How about including a field in the object which indicates what thread owns it, and using Threading.Interlocked.CompareExchange to attempt to acquire it? Figure that if an object is in use, code shouldn't lock but simply abandon the operation.

supercat
I wasn't familiar with Threading.Interlocked.CompareExchange before - thanks. Unfortunately abandoning the operations isn't an option - because messages must arrive in their correct order.
Frederik
@Frederik, can you describe in your question what processing logic you'll need to implement? Maybe you'll implement `Queue<>` as `ConcurrentDictionary<>` value and gather processing objects there.
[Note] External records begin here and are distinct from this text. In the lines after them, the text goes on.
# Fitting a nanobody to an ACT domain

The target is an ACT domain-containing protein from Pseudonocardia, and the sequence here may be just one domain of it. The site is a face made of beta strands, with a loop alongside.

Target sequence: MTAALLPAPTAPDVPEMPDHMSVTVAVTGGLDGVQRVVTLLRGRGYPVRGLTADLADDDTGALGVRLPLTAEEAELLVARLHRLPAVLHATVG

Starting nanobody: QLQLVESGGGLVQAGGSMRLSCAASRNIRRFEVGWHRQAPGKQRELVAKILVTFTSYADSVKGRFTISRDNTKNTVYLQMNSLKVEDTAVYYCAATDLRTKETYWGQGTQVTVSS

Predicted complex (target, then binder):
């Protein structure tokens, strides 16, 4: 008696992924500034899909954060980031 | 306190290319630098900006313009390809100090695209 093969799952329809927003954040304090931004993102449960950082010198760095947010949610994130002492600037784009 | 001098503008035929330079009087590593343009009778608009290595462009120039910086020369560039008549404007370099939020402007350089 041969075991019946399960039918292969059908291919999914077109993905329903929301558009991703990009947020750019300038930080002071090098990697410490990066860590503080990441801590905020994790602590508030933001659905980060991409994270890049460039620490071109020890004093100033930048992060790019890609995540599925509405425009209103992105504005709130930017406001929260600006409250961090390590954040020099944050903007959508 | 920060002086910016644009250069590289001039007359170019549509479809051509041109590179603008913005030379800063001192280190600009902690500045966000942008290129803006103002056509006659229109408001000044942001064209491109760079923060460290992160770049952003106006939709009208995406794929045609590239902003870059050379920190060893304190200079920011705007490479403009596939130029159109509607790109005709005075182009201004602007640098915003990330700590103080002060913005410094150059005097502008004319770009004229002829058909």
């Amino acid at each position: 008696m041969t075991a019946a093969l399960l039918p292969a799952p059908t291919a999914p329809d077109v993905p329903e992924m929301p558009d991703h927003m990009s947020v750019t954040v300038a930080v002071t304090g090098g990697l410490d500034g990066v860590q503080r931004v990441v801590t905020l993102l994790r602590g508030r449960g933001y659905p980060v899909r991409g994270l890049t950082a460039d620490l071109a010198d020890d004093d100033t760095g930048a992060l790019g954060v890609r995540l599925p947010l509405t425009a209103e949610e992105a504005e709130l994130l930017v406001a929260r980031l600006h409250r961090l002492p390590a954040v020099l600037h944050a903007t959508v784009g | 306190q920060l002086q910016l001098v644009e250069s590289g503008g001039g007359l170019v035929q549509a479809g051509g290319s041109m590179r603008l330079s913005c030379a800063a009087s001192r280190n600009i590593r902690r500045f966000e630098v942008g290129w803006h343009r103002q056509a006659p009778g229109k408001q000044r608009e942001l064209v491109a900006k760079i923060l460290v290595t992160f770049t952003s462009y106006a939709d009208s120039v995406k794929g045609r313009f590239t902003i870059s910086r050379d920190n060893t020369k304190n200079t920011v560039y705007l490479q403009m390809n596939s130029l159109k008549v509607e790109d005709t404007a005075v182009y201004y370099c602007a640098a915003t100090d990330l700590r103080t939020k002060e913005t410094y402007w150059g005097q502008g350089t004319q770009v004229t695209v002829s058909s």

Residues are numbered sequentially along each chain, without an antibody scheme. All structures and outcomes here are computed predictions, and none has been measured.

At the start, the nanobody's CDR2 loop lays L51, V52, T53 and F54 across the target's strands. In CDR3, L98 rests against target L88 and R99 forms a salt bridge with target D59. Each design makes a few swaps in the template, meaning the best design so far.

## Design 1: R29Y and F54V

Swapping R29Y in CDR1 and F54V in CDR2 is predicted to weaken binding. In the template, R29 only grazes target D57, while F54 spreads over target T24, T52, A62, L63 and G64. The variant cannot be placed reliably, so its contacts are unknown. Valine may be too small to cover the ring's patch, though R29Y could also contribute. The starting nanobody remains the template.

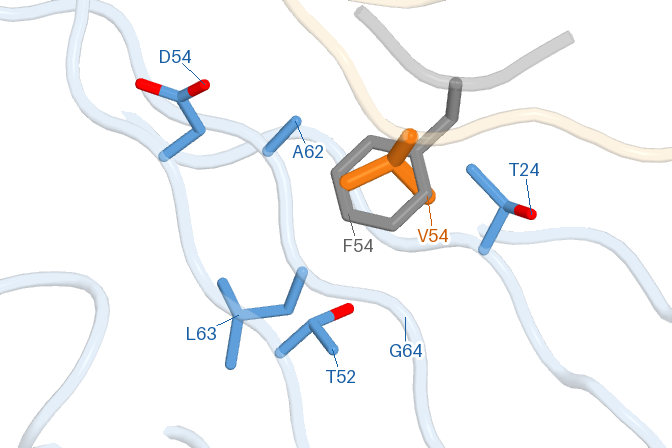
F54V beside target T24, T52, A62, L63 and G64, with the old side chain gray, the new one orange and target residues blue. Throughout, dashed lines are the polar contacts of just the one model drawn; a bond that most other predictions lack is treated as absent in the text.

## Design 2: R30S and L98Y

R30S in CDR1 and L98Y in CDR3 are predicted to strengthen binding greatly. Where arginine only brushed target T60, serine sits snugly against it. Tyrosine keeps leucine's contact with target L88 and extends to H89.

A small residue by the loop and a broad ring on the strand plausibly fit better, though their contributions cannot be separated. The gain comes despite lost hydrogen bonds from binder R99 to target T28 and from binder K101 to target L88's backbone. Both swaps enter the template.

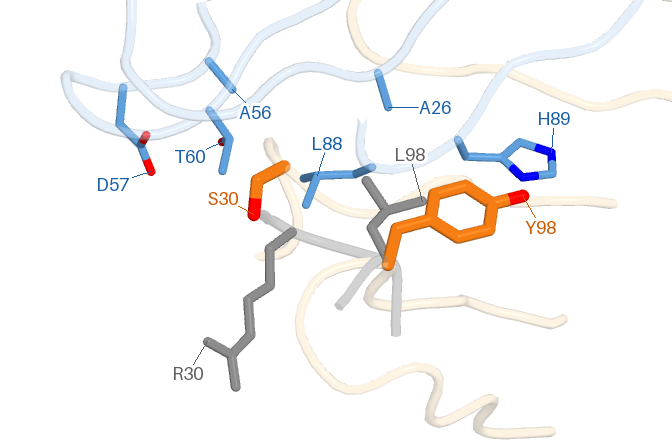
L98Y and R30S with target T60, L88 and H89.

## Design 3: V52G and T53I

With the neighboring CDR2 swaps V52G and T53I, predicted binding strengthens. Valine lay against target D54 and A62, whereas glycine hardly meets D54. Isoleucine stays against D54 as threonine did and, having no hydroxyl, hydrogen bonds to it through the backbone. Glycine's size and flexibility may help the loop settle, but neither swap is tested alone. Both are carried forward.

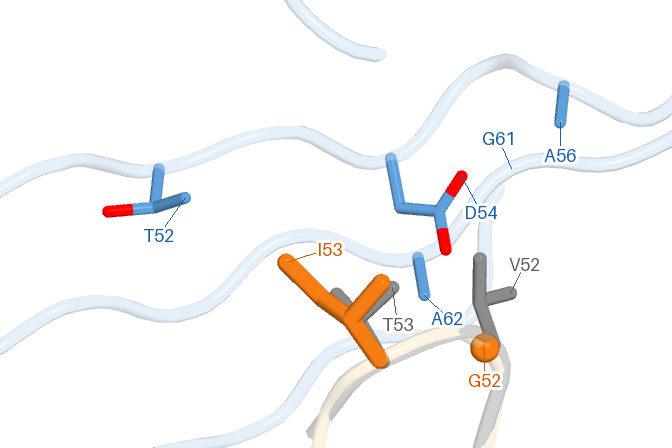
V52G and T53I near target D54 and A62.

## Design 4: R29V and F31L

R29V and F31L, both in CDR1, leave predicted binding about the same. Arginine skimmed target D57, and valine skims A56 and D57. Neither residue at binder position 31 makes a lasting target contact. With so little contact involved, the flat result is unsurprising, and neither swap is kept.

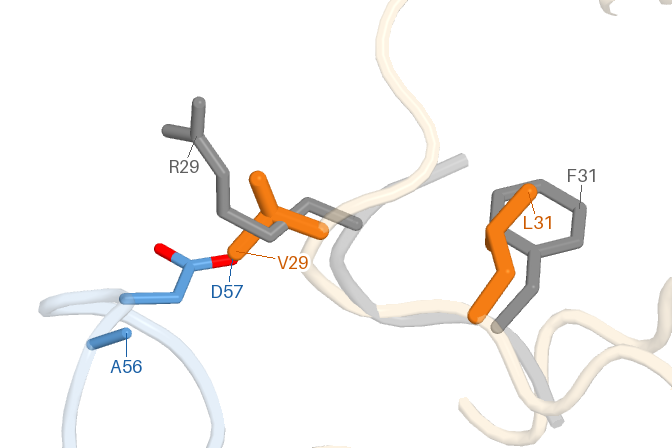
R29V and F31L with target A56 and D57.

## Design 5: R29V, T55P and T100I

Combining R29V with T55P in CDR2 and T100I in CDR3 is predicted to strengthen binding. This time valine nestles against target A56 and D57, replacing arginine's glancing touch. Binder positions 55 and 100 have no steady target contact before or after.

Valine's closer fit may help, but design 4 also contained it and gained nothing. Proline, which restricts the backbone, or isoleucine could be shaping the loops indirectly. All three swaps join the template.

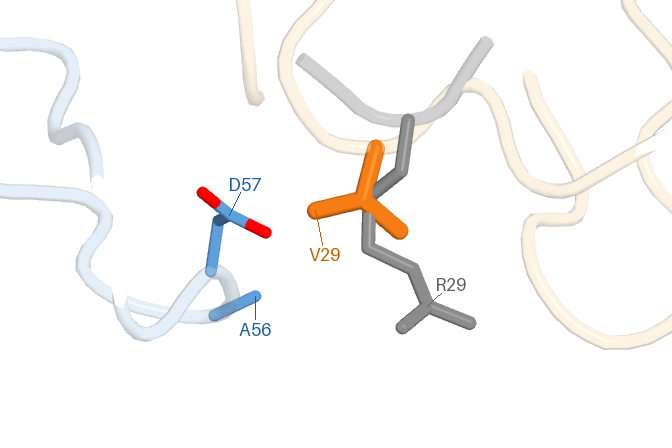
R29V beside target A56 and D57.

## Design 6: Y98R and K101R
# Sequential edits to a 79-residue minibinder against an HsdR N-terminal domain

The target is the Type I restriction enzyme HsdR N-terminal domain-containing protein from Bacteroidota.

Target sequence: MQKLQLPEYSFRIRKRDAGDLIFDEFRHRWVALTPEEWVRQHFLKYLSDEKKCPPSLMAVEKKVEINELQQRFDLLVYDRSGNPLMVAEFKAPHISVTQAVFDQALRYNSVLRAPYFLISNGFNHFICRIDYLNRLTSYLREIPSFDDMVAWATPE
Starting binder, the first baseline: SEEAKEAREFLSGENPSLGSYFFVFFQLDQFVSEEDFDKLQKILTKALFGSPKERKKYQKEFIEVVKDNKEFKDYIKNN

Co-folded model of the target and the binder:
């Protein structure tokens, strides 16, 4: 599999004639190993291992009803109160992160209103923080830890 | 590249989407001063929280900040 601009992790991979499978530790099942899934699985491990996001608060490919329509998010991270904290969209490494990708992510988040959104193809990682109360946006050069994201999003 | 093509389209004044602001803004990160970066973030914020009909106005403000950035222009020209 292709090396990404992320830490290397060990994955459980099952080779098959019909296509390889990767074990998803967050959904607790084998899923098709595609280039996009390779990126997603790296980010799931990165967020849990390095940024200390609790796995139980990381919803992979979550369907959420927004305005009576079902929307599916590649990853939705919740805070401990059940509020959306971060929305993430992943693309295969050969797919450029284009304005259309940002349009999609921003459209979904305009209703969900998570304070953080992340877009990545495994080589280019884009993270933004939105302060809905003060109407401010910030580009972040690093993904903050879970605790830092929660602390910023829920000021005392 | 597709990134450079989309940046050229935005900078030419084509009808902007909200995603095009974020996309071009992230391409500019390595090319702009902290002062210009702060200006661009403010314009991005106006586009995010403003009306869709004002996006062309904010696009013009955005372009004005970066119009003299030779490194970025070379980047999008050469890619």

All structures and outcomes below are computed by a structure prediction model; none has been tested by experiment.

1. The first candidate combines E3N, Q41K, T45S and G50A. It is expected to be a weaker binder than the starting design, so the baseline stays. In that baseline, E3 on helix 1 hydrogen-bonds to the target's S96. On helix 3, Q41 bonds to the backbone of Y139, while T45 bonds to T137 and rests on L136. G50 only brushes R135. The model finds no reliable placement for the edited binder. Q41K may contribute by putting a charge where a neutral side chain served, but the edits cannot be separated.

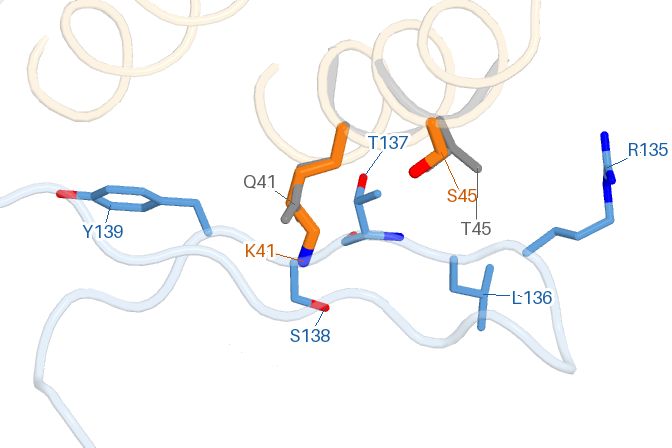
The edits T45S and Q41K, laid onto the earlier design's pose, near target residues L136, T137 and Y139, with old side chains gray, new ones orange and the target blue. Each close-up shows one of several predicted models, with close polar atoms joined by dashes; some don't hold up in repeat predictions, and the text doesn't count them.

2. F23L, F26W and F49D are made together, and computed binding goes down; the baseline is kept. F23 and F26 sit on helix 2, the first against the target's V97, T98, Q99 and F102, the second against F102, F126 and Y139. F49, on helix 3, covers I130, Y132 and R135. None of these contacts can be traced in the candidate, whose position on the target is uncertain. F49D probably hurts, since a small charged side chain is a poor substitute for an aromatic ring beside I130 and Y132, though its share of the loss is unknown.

Or your `DictionaryObject` has to be shared?
Nick Martyshchenko
If you want to process them in order take a look at `BlockingCollection<T>` - http://msdn.microsoft.com/en-us/library/dd267312.aspx. When serviced with one thread, this should guarantee ordering, at least insofar as they are added to the queue in the correct order.
Steve Townsend
@Frederik: So what you need is to ensure that if an item is being scanned when someone else wants to add to it, either the item will be deleted and a new one created, or the item will be appended to and not deleted. Best would probably be to use a combination of CompareExchange and locking; you need to use lock each item when actually deleting it, and use CompareExchange to keep track of whether an item is being deleted, and any attempt has been or is being made to add to an item during a scan. If an attempt is made to add to an item during deletion, wait on the old item's lock then try again.